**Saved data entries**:
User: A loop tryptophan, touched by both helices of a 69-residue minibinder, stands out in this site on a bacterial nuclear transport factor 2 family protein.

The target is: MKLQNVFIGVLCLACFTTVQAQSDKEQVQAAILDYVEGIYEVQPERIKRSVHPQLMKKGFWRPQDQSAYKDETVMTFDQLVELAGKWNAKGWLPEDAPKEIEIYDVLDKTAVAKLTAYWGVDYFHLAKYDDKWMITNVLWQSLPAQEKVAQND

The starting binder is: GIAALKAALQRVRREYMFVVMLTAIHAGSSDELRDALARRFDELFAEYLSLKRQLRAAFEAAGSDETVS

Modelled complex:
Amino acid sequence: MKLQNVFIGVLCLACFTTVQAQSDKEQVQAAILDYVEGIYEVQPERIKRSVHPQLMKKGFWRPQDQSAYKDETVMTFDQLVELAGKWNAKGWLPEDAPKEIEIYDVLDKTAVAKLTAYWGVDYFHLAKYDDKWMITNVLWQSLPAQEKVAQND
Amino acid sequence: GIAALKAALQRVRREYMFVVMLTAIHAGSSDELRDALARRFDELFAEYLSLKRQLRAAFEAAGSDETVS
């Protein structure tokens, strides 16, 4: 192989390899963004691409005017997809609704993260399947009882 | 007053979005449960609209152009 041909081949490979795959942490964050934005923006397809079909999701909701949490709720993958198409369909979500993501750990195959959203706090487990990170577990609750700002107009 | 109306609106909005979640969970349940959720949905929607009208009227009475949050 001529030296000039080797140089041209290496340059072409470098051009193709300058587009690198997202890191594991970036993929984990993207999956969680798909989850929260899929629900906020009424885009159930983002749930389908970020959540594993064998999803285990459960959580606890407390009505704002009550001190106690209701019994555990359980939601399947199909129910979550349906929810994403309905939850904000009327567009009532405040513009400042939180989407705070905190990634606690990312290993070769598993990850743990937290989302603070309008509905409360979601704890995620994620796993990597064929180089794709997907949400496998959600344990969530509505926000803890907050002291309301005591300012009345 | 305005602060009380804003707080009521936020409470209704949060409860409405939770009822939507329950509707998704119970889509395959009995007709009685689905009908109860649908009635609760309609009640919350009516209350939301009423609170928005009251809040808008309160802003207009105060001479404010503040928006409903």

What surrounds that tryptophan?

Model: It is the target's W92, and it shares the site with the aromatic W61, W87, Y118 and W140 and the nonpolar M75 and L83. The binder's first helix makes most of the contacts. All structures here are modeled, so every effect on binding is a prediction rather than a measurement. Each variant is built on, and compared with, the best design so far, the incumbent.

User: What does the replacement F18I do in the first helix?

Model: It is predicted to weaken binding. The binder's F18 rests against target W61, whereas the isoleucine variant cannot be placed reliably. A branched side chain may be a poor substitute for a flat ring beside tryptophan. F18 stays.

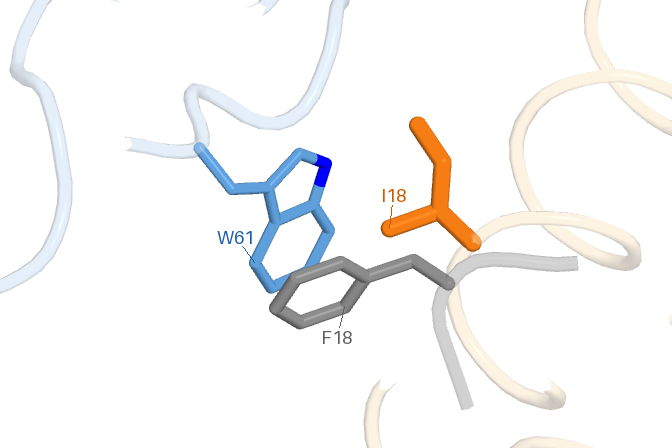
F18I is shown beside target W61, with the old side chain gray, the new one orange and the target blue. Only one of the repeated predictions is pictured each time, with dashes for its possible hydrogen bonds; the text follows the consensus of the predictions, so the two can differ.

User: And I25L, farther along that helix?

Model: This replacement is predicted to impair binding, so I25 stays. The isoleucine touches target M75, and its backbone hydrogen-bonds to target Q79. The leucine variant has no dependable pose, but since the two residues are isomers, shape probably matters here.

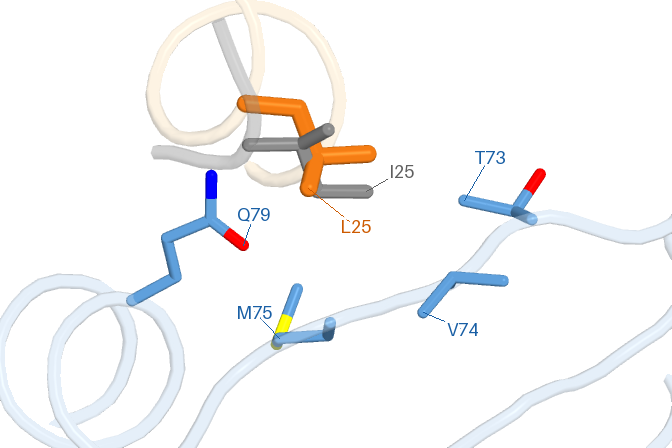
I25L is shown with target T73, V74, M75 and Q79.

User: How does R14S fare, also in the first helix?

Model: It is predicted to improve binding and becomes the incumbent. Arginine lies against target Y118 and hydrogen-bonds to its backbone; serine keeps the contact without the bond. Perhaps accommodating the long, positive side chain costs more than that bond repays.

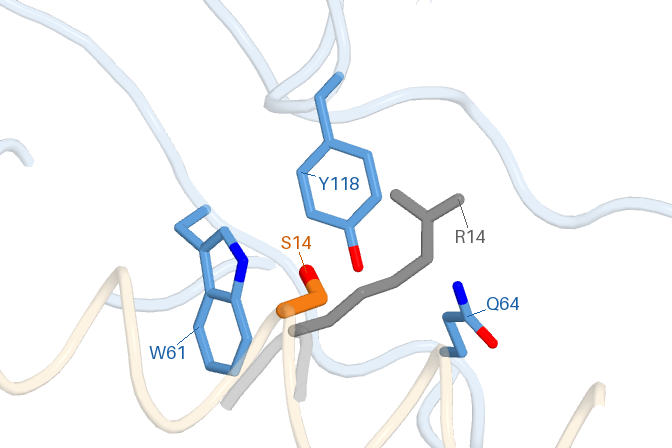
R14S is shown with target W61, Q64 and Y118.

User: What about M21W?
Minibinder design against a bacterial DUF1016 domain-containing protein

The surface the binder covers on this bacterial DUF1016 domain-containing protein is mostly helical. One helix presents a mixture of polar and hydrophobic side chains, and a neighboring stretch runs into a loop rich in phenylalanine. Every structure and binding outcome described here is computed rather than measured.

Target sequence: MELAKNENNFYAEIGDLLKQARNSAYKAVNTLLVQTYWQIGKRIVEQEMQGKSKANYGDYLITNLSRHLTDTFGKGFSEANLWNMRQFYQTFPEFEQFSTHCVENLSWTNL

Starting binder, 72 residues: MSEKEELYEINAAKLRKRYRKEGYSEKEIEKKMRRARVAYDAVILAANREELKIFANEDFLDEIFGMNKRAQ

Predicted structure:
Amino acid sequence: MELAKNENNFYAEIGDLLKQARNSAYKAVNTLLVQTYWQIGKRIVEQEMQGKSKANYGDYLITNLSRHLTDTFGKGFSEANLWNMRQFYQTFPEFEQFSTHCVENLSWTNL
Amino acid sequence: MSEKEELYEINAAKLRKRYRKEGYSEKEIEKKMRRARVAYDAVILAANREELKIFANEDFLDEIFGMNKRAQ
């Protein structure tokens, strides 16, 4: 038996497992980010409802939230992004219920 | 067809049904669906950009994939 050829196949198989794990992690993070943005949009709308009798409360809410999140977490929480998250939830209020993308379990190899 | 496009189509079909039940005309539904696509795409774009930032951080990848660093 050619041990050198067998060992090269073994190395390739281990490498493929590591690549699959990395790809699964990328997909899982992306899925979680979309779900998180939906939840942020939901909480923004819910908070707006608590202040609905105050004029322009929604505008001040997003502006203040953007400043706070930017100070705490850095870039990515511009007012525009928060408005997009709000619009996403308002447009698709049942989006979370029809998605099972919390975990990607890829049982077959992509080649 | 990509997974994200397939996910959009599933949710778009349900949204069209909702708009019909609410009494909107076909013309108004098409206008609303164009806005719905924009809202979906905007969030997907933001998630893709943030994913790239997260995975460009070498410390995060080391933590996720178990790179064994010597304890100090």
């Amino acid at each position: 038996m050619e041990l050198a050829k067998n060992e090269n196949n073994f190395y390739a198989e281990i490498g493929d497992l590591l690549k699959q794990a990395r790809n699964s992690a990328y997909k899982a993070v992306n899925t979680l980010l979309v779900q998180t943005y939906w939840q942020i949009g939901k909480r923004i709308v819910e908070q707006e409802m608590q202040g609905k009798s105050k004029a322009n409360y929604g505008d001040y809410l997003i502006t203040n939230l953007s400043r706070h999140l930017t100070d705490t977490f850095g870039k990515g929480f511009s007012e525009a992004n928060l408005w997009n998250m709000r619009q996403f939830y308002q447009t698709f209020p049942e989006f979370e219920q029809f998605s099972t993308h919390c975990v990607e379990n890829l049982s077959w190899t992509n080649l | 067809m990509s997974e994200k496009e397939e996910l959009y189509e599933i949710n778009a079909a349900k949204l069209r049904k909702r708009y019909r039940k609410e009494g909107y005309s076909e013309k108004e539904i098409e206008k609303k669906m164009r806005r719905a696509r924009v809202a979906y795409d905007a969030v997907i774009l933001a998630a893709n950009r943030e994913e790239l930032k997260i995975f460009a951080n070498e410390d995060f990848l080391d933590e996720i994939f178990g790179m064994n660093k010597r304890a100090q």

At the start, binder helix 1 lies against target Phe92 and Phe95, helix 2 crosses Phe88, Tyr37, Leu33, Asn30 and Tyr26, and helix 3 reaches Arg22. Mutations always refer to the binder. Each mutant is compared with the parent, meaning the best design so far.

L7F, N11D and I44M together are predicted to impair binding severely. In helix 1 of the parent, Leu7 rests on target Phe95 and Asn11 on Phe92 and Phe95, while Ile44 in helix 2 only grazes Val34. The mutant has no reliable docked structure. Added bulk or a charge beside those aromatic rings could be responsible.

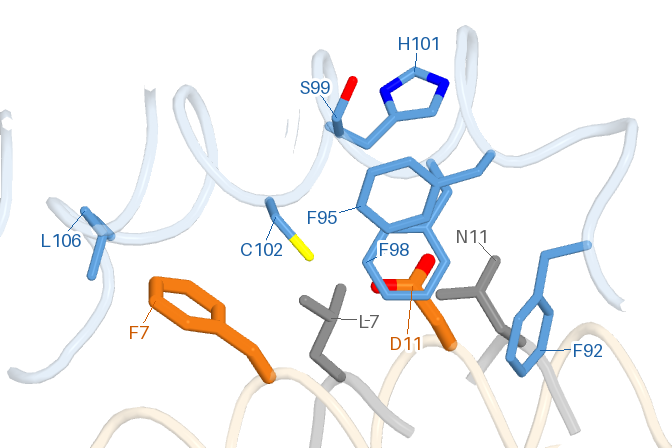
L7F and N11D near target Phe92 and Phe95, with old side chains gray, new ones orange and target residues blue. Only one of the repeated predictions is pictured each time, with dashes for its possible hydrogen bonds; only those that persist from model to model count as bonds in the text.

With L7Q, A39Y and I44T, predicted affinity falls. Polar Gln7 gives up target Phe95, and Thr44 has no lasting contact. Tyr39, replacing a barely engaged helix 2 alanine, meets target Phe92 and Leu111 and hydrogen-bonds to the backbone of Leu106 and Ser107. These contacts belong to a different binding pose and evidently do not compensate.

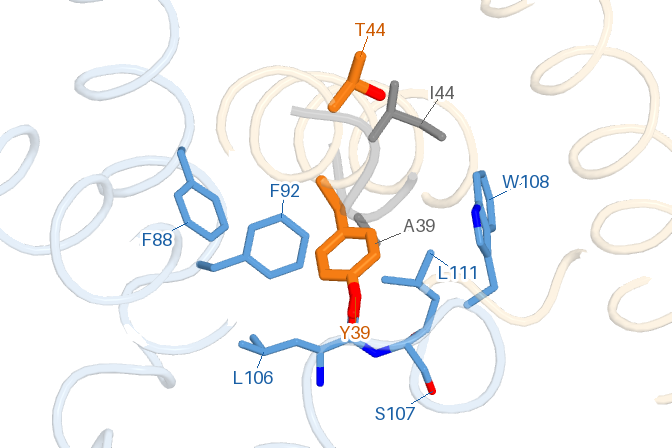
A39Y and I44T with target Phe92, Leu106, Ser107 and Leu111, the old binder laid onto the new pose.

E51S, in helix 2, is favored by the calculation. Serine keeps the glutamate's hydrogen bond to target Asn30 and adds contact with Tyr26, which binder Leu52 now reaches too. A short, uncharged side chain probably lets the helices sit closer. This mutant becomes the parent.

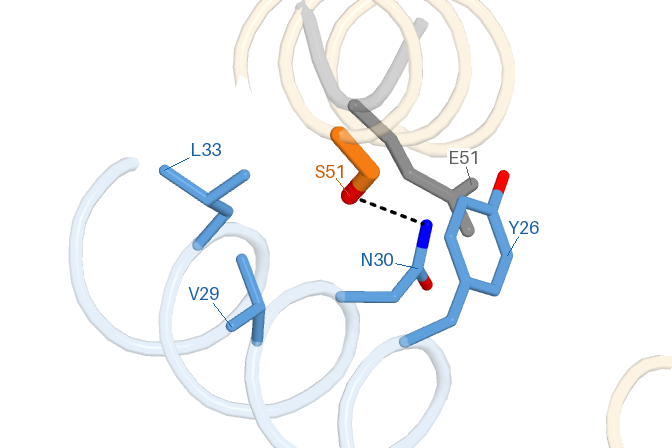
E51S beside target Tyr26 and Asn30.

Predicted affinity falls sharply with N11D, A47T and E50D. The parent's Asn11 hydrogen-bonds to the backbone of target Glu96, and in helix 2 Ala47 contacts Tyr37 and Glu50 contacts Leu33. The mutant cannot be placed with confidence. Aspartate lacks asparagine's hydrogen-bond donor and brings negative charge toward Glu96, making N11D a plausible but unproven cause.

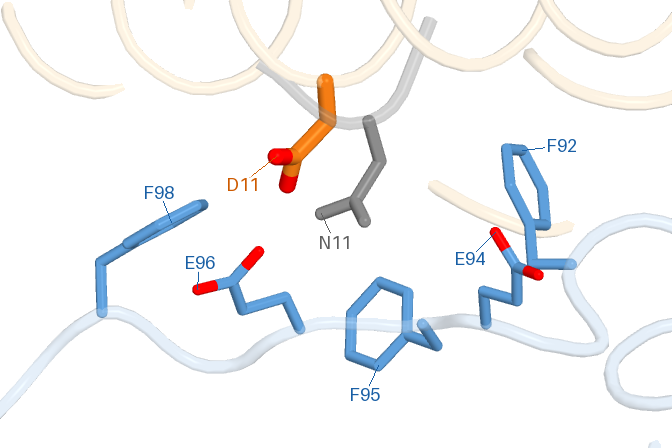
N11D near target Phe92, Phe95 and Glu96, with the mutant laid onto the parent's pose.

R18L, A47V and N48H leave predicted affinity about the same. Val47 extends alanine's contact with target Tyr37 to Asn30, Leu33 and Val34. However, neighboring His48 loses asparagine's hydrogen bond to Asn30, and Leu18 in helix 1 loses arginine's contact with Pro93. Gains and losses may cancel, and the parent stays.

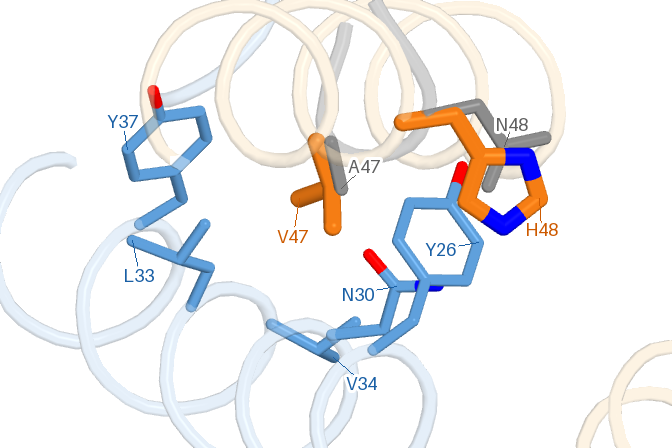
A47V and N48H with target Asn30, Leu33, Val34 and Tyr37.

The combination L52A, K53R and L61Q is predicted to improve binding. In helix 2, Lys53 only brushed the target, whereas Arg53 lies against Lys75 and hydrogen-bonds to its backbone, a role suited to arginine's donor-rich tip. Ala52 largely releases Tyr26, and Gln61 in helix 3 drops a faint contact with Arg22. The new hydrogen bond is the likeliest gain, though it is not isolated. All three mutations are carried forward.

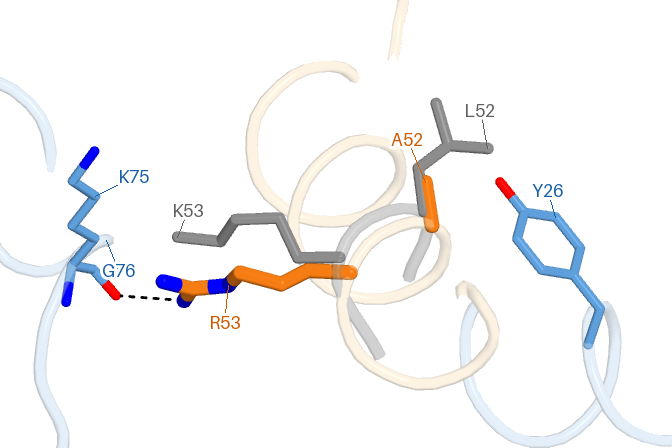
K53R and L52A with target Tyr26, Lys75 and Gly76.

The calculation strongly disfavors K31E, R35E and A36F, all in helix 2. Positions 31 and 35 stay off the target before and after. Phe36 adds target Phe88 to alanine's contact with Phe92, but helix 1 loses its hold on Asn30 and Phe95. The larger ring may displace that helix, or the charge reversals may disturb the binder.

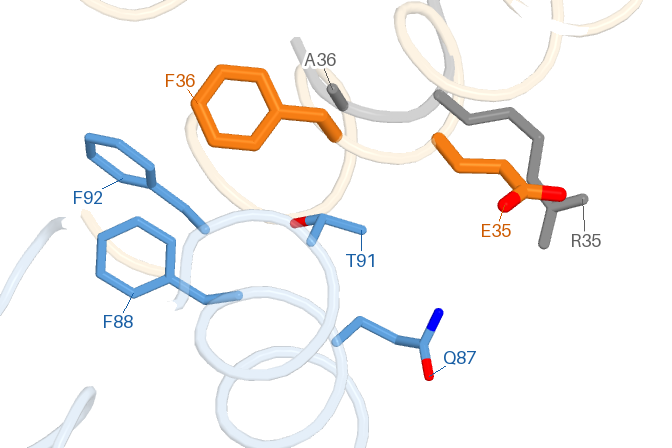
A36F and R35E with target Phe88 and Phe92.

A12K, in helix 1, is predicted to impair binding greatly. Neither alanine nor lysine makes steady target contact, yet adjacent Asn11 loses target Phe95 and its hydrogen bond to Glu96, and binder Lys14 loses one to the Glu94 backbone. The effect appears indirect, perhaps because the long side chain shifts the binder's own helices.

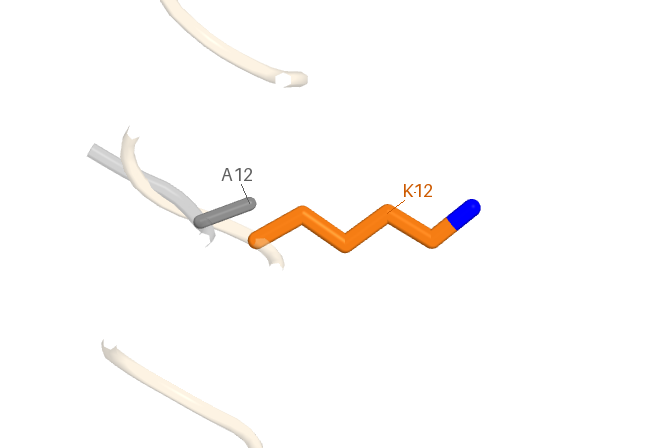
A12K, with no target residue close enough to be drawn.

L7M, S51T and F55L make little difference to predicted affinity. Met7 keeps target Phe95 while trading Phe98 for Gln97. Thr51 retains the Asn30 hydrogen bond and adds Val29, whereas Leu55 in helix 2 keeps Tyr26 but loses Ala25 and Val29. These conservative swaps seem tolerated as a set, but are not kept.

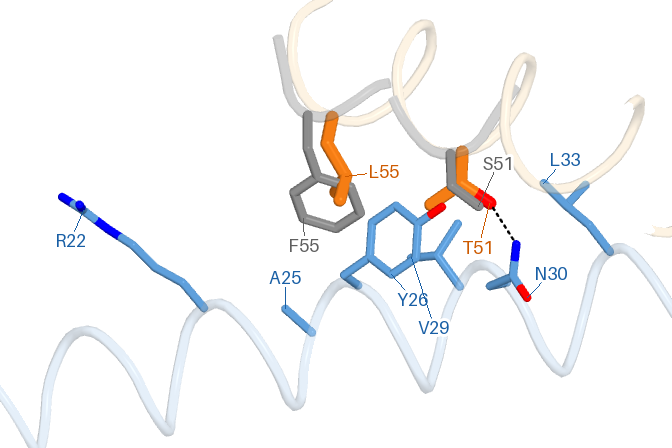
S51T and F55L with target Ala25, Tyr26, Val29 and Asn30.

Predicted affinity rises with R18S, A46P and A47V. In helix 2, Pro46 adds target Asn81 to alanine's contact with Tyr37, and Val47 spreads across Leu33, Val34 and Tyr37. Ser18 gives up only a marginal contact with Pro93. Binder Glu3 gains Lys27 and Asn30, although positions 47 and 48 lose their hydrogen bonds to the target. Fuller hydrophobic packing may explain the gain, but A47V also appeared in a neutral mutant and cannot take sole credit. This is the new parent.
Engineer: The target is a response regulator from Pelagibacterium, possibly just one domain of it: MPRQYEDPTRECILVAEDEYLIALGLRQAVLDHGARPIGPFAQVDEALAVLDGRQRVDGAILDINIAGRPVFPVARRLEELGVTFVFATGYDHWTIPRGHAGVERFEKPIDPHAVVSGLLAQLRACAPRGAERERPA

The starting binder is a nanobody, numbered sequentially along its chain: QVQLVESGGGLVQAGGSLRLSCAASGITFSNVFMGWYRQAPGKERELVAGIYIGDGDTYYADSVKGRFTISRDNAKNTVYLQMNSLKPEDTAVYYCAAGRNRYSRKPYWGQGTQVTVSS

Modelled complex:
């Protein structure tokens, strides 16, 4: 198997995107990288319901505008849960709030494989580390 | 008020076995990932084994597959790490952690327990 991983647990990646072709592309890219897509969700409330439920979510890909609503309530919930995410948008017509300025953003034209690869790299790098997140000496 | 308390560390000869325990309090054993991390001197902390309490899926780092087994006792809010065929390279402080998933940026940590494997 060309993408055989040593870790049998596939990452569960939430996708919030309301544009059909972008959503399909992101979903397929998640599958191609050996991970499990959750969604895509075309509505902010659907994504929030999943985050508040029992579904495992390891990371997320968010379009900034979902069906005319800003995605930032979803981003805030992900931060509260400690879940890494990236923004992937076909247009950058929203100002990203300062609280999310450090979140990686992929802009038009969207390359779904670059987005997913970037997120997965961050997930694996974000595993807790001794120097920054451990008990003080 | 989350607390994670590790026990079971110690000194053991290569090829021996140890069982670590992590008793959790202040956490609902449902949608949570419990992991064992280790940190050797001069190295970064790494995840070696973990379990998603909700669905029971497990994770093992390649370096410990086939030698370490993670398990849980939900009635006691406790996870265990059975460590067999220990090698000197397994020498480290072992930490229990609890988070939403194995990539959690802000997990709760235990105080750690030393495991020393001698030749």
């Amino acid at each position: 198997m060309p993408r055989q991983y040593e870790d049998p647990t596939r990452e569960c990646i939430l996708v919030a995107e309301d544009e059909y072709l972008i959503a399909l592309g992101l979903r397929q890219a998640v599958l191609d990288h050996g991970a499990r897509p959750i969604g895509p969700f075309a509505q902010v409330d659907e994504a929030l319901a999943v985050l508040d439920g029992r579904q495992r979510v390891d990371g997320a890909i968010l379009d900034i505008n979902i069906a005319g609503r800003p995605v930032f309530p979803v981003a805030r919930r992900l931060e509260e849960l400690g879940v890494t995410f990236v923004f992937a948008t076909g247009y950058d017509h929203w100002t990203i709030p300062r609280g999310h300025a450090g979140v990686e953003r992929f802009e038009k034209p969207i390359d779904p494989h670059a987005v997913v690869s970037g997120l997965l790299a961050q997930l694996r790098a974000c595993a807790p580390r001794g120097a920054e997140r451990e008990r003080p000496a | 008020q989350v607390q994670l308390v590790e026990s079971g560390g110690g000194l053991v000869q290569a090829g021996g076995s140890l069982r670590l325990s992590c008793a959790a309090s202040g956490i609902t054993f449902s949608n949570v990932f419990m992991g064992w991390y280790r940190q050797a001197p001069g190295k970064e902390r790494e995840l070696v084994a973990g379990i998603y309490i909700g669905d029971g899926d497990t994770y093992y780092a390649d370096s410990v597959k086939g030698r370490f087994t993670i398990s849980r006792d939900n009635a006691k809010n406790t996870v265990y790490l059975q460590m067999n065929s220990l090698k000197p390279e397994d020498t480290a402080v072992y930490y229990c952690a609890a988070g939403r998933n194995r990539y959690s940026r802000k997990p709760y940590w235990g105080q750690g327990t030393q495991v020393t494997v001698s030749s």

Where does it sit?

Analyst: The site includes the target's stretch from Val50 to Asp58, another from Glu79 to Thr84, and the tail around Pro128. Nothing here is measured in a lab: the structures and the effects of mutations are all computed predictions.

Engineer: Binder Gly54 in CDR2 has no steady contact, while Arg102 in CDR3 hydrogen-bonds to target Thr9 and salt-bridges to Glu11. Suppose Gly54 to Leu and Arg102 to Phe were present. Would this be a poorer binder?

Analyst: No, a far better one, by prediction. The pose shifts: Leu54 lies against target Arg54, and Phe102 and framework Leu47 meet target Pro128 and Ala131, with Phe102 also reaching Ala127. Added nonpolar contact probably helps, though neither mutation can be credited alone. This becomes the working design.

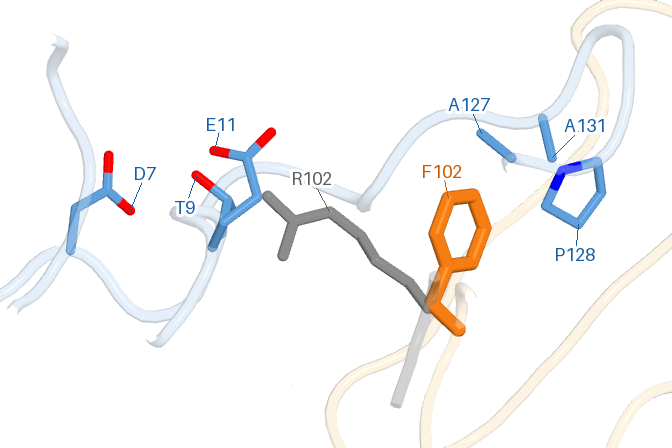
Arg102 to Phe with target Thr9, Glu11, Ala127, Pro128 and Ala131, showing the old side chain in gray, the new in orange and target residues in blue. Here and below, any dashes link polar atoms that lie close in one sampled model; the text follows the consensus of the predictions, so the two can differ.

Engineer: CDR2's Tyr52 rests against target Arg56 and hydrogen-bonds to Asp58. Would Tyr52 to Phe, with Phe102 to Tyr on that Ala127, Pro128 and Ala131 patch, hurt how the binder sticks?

**Work instructions**:
Only the lines from the one containing "Analyst: The site" through the last line of the entries belong in the answer, given again exactly. Images stay out.

**Reply to the task**:
Analyst: The site includes the target's stretch from Val50 to Asp58, another from Glu79 to Thr84, and the tail around Pro128. Nothing here is measured in a lab: the structures and the effects of mutations are all computed predictions.

Engineer: Binder Gly54 in CDR2 has no steady contact, while Arg102 in CDR3 hydrogen-bonds to target Thr9 and salt-bridges to Glu11. Suppose Gly54 to Leu and Arg102 to Phe were present. Would this be a poorer binder?

Analyst: No, a far better one, by prediction. The pose shifts: Leu54 lies against target Arg54, and Phe102 and framework Leu47 meet target Pro128 and Ala131, with Phe102 also reaching Ala127. Added nonpolar contact probably helps, though neither mutation can be credited alone. This becomes the working design.

Arg102 to Phe with target Thr9, Glu11, Ala127, Pro128 and Ala131, showing the old side chain in gray, the new in orange and target residues in blue. Here and below, any dashes link polar atoms that lie close in one sampled model; the text follows the consensus of the predictions, so the two can differ.

Engineer: CDR2's Tyr52 rests against target Arg56 and hydrogen-bonds to Asp58. Would Tyr52 to Phe, with Phe102 to Tyr on that Ala127, Pro128 and Ala131 patch, hurt how the binder sticks?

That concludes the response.